On George H. Gadbois, jr

As reported by Vasujith, George H. Gadbois, jr, passed away on Friday night. This post briefly considers what Vasujith rightly terms Professor Gadbois’s magnum opus, Judges of the Supreme Court of India 1950-1989, and provides a personal account of the character of the man based on my limited dealings with him.

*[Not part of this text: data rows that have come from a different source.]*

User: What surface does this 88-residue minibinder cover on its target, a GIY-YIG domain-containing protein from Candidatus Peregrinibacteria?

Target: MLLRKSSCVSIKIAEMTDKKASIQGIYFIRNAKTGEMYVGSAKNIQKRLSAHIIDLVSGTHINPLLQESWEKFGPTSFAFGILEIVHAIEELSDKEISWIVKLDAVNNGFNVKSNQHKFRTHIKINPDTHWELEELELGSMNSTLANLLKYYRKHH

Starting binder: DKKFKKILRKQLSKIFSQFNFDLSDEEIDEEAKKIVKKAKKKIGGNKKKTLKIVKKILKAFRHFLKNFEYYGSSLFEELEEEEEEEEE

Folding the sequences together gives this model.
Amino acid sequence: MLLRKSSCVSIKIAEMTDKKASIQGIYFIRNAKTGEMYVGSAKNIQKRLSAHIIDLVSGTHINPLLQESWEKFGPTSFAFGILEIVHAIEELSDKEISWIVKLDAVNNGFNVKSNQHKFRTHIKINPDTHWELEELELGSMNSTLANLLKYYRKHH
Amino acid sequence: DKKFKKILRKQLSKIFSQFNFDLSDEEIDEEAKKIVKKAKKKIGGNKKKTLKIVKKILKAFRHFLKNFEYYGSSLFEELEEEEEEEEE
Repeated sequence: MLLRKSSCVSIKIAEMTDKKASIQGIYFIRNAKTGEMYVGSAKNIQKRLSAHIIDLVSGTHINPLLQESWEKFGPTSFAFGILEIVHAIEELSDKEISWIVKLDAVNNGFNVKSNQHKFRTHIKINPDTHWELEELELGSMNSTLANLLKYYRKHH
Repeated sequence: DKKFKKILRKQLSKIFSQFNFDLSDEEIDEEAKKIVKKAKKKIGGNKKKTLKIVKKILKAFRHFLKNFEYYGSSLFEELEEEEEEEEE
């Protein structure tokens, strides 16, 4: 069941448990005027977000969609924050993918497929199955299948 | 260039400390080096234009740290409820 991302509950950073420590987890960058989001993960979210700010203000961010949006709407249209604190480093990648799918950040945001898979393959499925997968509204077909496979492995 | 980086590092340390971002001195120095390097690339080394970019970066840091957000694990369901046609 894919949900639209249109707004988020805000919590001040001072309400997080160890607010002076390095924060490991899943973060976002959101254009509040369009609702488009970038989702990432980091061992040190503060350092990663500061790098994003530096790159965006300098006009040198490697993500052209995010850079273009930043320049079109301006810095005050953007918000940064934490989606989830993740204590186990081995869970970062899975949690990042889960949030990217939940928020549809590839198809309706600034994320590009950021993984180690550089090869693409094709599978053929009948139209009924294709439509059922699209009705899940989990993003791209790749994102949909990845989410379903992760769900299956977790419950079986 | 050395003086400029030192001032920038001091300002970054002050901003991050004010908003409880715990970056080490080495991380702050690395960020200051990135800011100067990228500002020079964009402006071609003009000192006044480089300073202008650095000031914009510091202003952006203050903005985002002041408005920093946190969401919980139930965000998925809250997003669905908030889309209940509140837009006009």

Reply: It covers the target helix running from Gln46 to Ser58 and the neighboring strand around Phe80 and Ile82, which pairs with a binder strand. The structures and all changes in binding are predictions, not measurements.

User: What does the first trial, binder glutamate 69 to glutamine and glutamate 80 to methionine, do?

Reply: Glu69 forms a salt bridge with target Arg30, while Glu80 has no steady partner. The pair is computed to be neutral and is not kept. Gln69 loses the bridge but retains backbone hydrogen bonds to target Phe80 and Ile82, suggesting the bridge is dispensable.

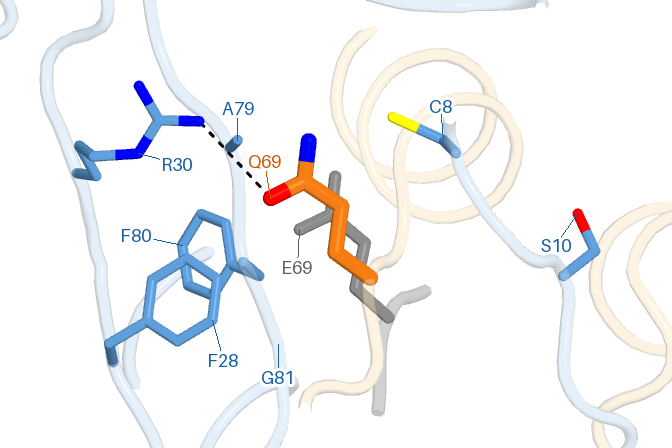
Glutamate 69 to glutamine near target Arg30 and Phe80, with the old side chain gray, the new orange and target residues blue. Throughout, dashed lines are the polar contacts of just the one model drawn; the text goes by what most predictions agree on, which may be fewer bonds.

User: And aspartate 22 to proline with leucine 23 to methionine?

Professor Gadbois’s Judges of the Supreme Court of India 1950-1989 (“Gadbois 2011”) is an extraordinary document. The book draws on Gadbois’s interviews (predominantly between 1983 and 1988) with sixty-four serving and former judges of the Supreme Court, as well as the widows, children, close friends and associates of deceased judges (Gadbois 2011, p.3). These interviews, and the essays that resulted, are an exceptional resource of biographical information, tales of political intrigue and historical miscellanea; although most essays can be read in isolation (albeit that their contents are informed by the brief introductions to the tenures of each Chief Justice), together they provide a remarkable account of the changing composition, outlook and character of the Indian Supreme Court. As Gadbois noted without undue modesty in the book’s foreword, ‘[m]uch of the material in this book no one else has, nor ever will’ (Gadbois 2011, p.9). Most strikingly, Gadbois conducted what Chief Justice A. N. Ray claimed was the only interview he ever granted (Gadbois 2011, p.139n10).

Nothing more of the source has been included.